Stored items:
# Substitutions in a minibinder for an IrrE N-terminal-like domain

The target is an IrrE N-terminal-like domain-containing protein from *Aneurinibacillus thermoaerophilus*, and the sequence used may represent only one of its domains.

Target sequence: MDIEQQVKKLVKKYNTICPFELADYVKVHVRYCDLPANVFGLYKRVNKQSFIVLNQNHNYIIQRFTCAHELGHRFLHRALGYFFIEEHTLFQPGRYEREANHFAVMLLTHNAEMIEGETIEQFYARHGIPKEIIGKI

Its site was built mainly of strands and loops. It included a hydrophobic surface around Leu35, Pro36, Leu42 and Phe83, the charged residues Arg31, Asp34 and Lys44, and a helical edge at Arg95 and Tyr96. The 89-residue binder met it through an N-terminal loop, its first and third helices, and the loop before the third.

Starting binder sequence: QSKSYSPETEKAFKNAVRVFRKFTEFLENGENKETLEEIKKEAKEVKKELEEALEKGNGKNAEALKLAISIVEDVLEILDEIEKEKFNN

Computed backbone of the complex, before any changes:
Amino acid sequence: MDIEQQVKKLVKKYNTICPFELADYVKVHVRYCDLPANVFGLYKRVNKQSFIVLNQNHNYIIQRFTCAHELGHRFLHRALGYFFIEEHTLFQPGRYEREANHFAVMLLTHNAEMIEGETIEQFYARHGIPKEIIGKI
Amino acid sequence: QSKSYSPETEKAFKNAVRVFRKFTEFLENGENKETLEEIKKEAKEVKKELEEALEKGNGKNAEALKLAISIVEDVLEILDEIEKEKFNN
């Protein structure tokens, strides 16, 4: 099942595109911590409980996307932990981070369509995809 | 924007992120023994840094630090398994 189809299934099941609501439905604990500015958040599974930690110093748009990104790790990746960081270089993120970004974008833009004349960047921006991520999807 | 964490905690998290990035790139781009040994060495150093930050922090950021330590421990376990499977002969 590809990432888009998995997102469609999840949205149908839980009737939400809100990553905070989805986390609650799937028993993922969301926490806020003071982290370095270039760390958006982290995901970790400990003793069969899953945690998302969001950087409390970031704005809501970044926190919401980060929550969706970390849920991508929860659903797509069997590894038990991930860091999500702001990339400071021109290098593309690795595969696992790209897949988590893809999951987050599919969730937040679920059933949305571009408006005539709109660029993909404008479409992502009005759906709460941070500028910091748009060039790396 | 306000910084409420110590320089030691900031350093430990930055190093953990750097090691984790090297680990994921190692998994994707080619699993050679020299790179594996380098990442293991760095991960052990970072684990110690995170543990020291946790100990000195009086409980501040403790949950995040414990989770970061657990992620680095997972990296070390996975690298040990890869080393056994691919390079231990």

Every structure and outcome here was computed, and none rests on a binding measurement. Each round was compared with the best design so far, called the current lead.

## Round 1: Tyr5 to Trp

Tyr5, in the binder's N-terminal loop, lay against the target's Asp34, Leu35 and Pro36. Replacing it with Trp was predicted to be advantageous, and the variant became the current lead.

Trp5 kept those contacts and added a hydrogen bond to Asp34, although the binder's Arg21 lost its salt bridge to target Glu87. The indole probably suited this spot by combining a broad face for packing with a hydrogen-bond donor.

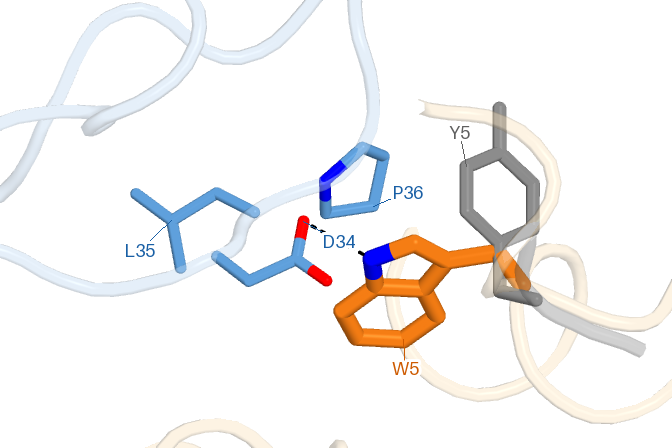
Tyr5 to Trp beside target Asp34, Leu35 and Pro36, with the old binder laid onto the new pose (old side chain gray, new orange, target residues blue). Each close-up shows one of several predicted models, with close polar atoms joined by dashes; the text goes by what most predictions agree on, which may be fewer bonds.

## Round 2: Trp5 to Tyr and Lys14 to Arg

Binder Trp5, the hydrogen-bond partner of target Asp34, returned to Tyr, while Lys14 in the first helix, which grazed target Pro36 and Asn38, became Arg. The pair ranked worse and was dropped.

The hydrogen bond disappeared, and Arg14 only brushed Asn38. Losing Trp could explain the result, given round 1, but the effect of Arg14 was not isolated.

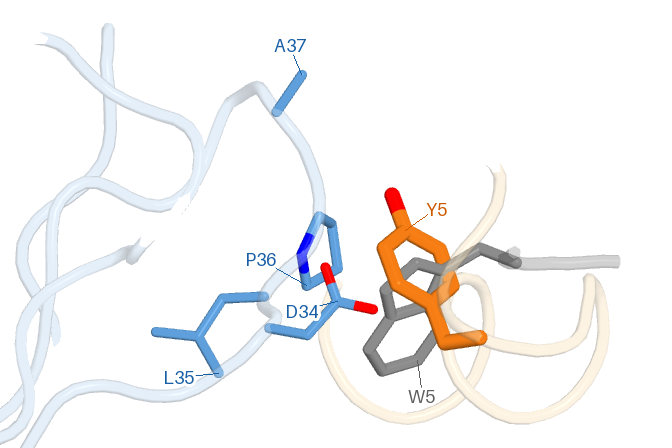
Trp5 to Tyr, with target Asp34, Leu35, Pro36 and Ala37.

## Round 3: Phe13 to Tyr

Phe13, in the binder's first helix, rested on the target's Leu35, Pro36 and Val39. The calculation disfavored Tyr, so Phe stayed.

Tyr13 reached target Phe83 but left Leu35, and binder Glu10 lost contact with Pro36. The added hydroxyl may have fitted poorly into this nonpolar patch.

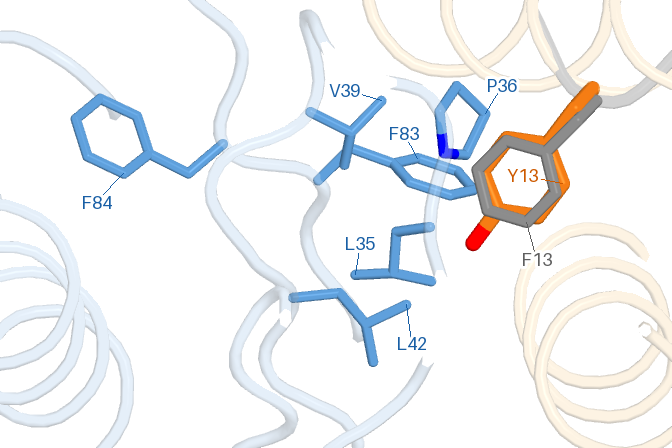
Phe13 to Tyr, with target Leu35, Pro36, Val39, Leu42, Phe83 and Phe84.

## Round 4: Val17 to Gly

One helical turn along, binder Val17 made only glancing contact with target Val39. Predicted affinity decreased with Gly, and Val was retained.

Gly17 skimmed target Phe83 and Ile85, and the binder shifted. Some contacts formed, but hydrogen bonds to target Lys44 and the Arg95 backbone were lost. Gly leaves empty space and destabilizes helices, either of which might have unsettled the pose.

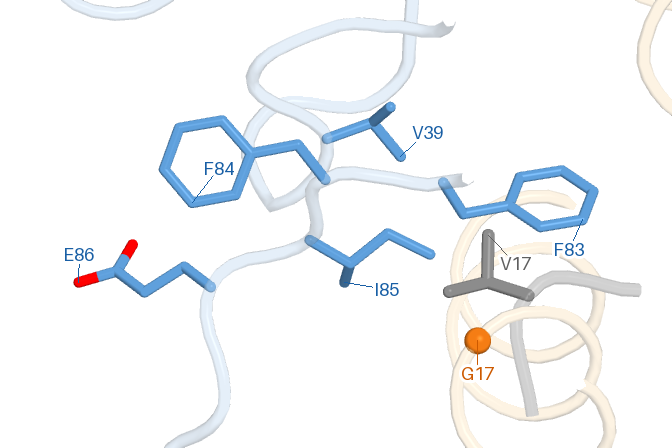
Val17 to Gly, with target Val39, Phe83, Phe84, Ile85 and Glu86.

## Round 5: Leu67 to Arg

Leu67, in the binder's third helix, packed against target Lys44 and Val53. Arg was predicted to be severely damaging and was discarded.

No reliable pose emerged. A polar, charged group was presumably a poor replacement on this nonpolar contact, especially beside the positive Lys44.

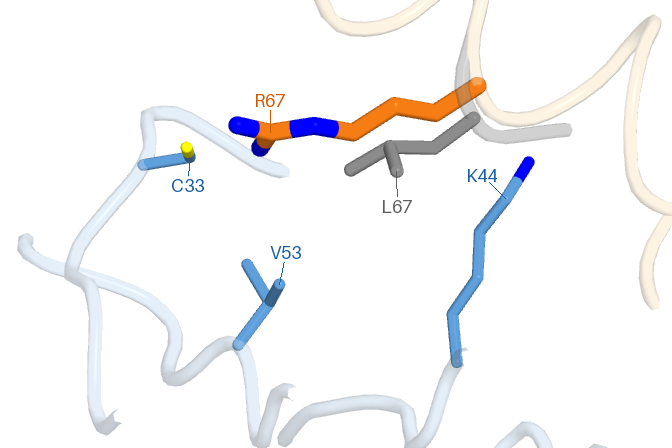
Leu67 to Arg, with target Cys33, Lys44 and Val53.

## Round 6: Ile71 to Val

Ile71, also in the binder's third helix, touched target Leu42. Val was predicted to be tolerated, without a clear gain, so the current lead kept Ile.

■ **The task**
Copy out all lines above that include the string "this".

■ **Result of the exercise**
Trp5 kept those contacts and added a hydrogen bond to Asp34, although the binder's Arg21 lost its salt bridge to target Glu87. The indole probably suited this spot by combining a broad face for packing with a hydrogen-bond donor.
Tyr13 reached target Phe83 but left Leu35, and binder Glu10 lost contact with Pro36. The added hydroxyl may have fitted poorly into this nonpolar patch.
No reliable pose emerged. A polar, charged group was presumably a poor replacement on this nonpolar contact, especially beside the positive Lys44.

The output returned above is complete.